Il secondo campo d’azione riguarda la possibilità di creare nuove generazioni di prodotti e servizi, sfruttando i dati sull’utilizzo dei device smart da parte degli utenti nel processo di sviluppo delle versioni migliorative, riducendo i difetti ricorrenti e migliorando l’usabilità. Tramite sensori distribuiti all’interno dell’oggetto, per esempio, si può capire quali componenti si usurano o arrivano a rottura più facilmente. Oppure, nel caso dei servizi, orientare la ricerca e lo sviluppo sulle funzioni maggiormente utilizzate dagli utenti evitando sprechi di tempo in fase di progettazione.

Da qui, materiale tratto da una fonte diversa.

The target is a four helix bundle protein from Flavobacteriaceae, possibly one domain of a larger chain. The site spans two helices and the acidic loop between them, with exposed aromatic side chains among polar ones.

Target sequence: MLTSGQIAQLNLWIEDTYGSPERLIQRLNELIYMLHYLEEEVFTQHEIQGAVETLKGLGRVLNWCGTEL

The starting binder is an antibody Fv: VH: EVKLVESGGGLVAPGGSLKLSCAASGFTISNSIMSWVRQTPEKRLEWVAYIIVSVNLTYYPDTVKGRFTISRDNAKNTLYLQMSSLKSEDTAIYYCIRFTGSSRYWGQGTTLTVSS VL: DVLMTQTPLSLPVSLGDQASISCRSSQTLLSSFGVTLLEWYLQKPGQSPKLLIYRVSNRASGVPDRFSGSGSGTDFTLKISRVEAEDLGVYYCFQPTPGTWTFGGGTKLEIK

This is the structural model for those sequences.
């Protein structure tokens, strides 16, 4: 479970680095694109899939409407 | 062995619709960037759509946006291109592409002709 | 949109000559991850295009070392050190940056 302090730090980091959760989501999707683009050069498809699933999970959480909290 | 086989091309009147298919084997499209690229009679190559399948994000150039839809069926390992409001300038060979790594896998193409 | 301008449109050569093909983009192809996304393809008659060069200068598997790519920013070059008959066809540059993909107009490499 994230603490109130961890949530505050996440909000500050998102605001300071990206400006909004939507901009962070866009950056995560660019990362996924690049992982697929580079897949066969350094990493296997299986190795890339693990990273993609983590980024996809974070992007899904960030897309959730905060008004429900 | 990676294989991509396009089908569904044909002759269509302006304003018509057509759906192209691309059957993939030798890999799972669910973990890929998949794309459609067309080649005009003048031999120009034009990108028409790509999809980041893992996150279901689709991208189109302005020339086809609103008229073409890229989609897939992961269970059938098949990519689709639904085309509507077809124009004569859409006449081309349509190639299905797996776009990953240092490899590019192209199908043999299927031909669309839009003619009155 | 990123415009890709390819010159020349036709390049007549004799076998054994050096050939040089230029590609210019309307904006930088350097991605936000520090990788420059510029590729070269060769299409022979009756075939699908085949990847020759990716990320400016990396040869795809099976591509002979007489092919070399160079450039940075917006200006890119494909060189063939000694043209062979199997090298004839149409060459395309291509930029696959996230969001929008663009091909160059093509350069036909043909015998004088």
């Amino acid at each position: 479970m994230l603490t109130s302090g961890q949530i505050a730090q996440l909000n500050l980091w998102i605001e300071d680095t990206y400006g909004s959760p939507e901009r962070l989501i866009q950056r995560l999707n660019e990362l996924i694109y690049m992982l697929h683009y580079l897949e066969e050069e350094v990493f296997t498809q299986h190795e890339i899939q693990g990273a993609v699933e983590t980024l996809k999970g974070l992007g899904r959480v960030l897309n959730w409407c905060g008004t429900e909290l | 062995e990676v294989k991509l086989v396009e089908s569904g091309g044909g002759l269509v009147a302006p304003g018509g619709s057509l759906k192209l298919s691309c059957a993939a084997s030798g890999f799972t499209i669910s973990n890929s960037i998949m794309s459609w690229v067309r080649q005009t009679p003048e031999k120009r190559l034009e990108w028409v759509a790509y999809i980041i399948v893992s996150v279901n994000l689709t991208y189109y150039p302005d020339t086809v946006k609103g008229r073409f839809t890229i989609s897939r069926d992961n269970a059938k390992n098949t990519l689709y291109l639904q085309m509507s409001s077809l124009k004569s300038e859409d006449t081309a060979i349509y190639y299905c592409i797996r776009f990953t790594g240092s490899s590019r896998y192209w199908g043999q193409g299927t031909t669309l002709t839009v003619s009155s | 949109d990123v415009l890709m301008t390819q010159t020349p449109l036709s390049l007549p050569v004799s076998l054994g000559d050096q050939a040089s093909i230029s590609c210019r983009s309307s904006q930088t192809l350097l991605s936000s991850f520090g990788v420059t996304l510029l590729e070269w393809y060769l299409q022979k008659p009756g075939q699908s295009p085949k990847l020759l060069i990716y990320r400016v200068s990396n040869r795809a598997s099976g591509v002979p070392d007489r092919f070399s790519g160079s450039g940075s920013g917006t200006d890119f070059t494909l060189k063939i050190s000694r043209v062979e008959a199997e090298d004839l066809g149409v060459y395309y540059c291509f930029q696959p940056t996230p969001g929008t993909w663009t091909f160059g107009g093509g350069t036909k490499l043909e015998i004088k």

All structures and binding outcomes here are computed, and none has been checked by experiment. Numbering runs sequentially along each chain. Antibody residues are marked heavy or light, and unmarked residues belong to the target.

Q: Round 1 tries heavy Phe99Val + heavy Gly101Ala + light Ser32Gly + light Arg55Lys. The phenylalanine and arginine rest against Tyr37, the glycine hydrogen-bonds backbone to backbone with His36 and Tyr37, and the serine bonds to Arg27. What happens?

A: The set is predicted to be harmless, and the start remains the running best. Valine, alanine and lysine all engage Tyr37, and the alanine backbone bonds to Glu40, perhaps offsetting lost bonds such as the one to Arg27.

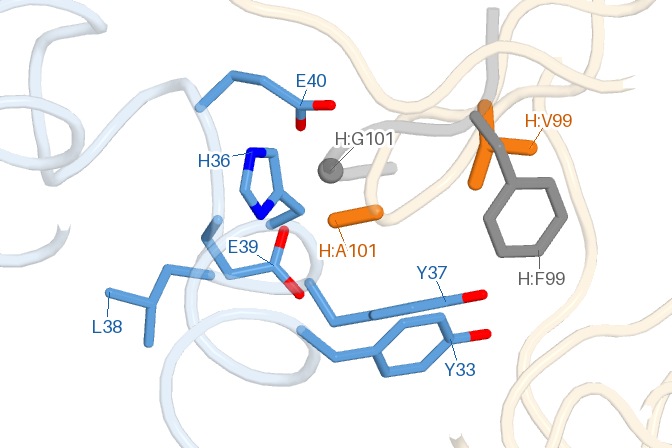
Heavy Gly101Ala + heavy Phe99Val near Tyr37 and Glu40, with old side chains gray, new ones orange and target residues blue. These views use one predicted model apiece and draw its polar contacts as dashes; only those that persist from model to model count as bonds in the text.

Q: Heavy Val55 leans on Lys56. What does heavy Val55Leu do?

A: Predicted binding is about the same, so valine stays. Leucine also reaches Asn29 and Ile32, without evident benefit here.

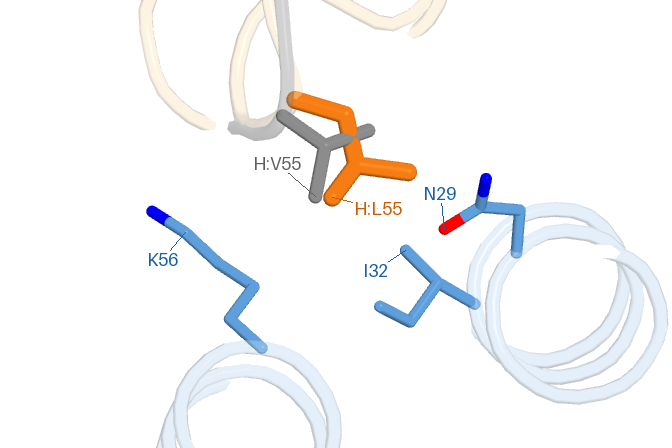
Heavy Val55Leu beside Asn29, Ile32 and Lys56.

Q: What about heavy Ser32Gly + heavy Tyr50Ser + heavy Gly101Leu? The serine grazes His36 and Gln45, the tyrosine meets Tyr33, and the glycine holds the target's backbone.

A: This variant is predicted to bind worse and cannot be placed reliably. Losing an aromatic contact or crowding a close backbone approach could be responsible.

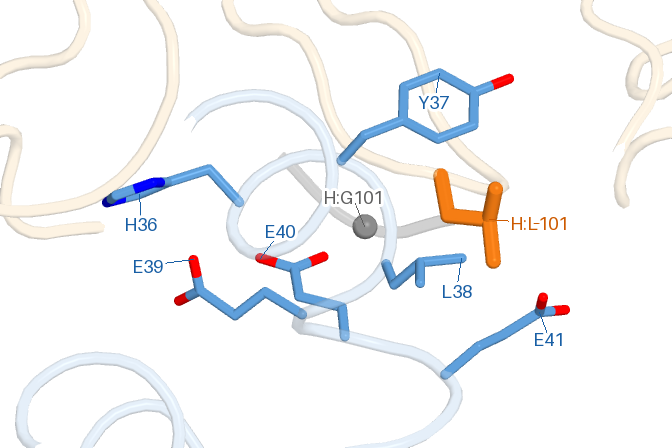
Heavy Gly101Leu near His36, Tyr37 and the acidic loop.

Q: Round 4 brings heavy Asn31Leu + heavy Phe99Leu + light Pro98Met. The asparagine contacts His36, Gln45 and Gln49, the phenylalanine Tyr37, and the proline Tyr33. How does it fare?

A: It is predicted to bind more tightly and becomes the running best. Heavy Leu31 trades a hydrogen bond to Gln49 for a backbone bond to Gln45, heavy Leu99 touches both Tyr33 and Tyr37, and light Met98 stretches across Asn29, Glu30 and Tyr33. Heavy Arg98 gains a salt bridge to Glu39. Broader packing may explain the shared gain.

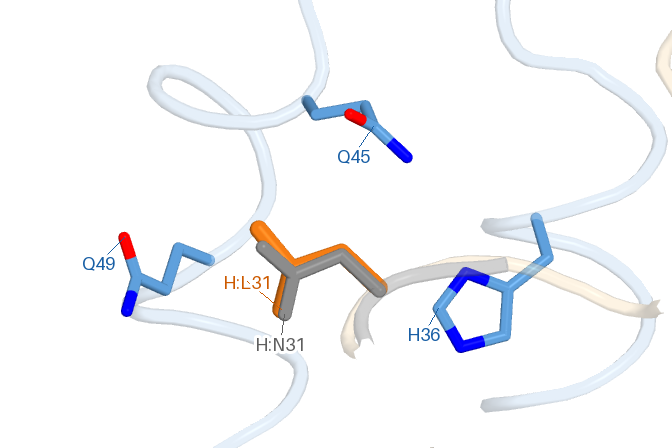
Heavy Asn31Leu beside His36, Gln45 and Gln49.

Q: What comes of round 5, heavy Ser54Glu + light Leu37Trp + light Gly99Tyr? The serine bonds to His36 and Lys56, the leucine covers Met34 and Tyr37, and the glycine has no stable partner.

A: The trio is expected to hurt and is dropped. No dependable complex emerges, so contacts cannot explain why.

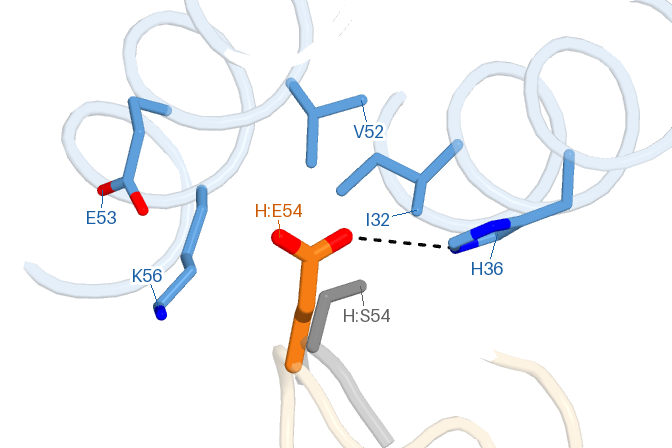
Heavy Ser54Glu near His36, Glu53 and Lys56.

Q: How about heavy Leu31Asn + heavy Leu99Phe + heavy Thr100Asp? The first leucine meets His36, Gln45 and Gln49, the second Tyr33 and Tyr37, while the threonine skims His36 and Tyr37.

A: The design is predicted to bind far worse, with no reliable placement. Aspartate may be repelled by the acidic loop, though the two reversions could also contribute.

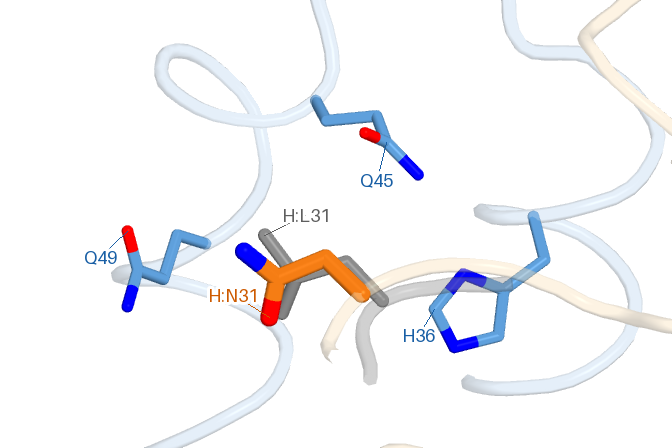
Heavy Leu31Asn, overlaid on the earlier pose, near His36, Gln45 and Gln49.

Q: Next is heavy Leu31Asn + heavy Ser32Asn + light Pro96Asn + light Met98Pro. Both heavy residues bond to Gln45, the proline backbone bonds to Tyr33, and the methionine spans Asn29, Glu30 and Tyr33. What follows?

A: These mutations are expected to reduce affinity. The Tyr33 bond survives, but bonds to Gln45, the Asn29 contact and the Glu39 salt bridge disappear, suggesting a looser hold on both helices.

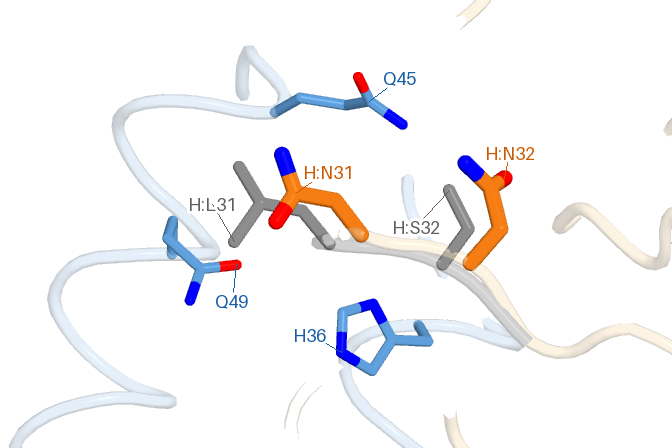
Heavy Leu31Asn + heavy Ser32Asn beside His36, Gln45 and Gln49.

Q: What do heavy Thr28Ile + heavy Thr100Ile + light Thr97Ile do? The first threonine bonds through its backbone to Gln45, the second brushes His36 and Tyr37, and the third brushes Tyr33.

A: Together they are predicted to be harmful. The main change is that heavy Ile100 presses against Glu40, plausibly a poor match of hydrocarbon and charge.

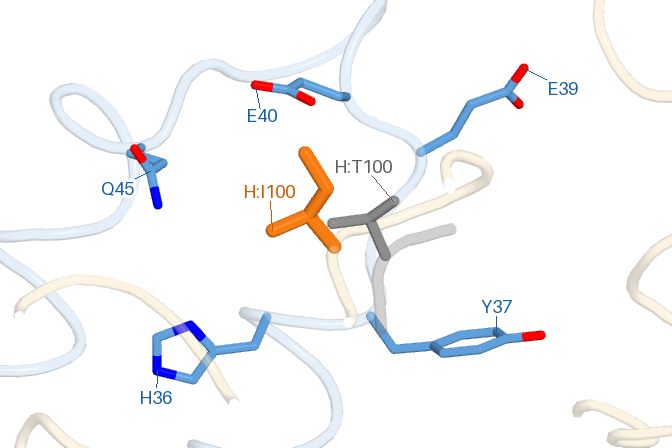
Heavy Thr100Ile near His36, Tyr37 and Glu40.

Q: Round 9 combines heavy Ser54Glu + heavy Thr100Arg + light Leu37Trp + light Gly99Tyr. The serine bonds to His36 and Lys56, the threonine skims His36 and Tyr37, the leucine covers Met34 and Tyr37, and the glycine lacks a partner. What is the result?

Il terzo schema di valorizzazione riguarda sempre i prodotti e i servizi, ma con un focus specifico sulla personalizzazione. Un’attività resa più agevole dall’analisi dei dati raccolti, che aiutano a intercettare in modo mirato i bisogni della clientela. Ciò che avviene sul web tramite i cookie può avvenire anche nel mondo fisico, tramite lo studio dei big data raccolti dall’utilizzo dei dispositivi IoT. È il caso, ricorda il report, di una utility che sulla base dell’andamento dei consumi energetici di un’abitazione può fornire consigli utili agli utenti per evitare gli sprechi. Le esigenze del consumatore conquistano così il centro dell’offerta aziendale.
Un altro ambito di valorizzazione è quello relativo alla monetizzazione diretta dei dati. Un’azienda può infatti decidere di vendere le info raccolte a soggetti terzi, generando una nuova fonte di ricavi. Si tratta di individuare soggetti interessati, siano esse altre imprese provenienti anche da settori distanti o singoli sviluppatori intenzionati a commercializzare nuove applicazioni.
Il quinto e ultimo processo di valorizzazione si riferisce all’ambito advertising & commerce. Un po’ come avviene per la personalizzazione già citata, l’IoT offre la possibilità di ottenere dati utili per la creazione di campagne pubblicitarie mirate. Sono così le abitudini di interazione fra il consumatore e il dispositivo intelligente monitorate nel corso del tempo a guidare la promozione successiva del prodotto rinnovato.
La monetizzazione dei dati non decolla: pochi vantaggi percepiti dagli utenti
Bisogna sottolineare che questi schemi di estrazione di valore aggiunto dalle informazioni non sono ugualmente diffusi e maturi. Secondo le rilevazioni degli Osservatori Digital Innovation le strategie più diffuse sono quelle di ottimizzazione dei processi (75%) e di nuova generazione di prodotto e servizio (49%). Segue al terzo gradino del podio la personalizzazione (26%), mentre la monetizzazione dei dati e il canale advertising & commerce risultano ancora in una fase embrionale, con percentuali di utilizzo rispettivamente del 4 e del 2%.
Il motivo, spiega il report, risiede nella tradizionale riluttanza a cedere i propri dati personali a meno di ricevere vantaggi concreti. La maggiore sensibilità nei confronti dei temi della privacy ha amplificato questo sentimento, rendendo ancora più complicato per le aziende raccogliere le informazioni sulle abitudini dei consumatori. La sfida è rendere il vantaggio derivante dalla cessione dei dati manifesto e tangibile. La chiara percezione è già e sarà sempre la leva determinante per superare la reticenza degli utenti.